US President Barack Obama said he was treating the attack at the King Abdullah Training Centre – in which four Jordanians and one Lebanese citizen were wounded – very seriously and a full investigation was under way.

The gunman was a police captain, a senior Jordanian official said. There was no immediate word on the attacker’s background or motive. But Jordan is a staunch US ally in the Washington-led campaign against Islamic State militants who hold large areas of neighbouring Syria and Iraq, a position Jordanian officials say leaves the kingdom vulnerable to jihadist attacks.

The US Embassy in Amman said two American civilian security contractors and a South African contractor were shot to death, and the slain Jordanian was a translator according to the Jordanian government.

Jordanian government spokes-man Mohammad Momani denied an assertion by three US government sources later yesterday that eight people were killed in the incident, reiterating that five had died including the gunman.

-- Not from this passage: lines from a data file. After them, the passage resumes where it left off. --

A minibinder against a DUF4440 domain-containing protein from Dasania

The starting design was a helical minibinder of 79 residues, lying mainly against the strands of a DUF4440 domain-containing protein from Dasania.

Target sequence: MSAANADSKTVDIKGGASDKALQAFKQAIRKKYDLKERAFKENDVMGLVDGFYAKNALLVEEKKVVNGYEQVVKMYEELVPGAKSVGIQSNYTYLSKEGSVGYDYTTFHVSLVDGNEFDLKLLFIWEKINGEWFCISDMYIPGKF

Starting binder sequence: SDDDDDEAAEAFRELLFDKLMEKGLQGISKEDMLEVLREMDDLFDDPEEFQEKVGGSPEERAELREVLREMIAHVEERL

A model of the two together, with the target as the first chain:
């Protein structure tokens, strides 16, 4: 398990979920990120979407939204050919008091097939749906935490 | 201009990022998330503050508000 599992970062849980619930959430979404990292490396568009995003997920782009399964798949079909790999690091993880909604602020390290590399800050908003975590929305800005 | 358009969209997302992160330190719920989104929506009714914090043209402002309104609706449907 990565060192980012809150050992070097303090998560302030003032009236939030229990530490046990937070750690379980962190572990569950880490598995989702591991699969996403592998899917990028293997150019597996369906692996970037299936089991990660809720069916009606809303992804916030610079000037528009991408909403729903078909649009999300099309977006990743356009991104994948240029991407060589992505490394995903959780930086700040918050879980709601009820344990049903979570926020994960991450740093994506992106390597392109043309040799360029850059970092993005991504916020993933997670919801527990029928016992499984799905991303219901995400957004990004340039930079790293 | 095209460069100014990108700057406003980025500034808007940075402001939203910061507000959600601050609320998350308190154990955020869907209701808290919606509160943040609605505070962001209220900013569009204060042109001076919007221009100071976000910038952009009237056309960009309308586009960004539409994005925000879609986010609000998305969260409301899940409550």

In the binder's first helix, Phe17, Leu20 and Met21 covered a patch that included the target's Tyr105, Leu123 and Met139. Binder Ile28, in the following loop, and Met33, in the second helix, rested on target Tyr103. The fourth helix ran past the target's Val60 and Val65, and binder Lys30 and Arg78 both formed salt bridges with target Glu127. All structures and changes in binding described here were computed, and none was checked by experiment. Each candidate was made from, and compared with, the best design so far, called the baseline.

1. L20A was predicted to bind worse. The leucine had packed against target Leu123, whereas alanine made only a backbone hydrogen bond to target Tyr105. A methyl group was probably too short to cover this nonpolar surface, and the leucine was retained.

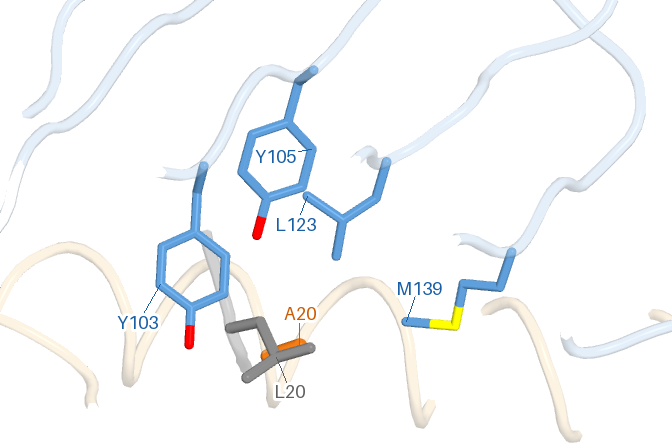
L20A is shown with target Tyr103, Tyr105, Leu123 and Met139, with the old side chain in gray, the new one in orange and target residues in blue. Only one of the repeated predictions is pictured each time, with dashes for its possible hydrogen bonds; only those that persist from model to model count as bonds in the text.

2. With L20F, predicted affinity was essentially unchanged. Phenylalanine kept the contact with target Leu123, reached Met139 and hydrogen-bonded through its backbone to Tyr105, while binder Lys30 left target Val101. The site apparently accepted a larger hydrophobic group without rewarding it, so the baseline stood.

One of the wounded was in critical condition, he said. A US official said the two Americans were working for the US.State Department’s International Narcotics and Law Enforcement Affairs Bureau training Palestinian security forces.

Mr Obama told reporters at the White House: “The fact that someone dressed in military uniform carried out an attack at a training facility in Jordan..., we take this very seriously, and we’ll be working closely with the Jordanians to determine exactly what happened.”

Security sources said several earlier militant plots to attack the King Abdullah training centre had been foiled. Mr Momani, the government spokesman, said the attacker was shot dead by Jordanian security forces inside the training centre. He did not commit suicide as security sources had earlier reported.

The training facility was set up on the outskirts of the capital Amman after the 2003 US invasion of Iraq to help rebuild the shattered country’s security forces and to train Palestinian Authority police officers.

Jordan hosts several hundred US contractors who are part of a military programme to bolster its defences, including the stationing of F16 fighter jets that use Jordanian airfields to hit Islamic State positions in neighbouring Syria.

But Jordan’s role in the war against Islamic State has raised disquiet among some Jordanians about instability at their borders. They fear that Amman’s enhanced role in the campaign might provoke Islamist bloodshed in their country.

Jordanian authorities have since tightened security around sensitive government districts, increased surveillance of radical Islamists and jailed dozens on suspicion of plotting attacks on Israelis, Americans and other Westerners.

King Abdullah believes fervently that ultra hardline jihadists pose an existential threat to the kingdom.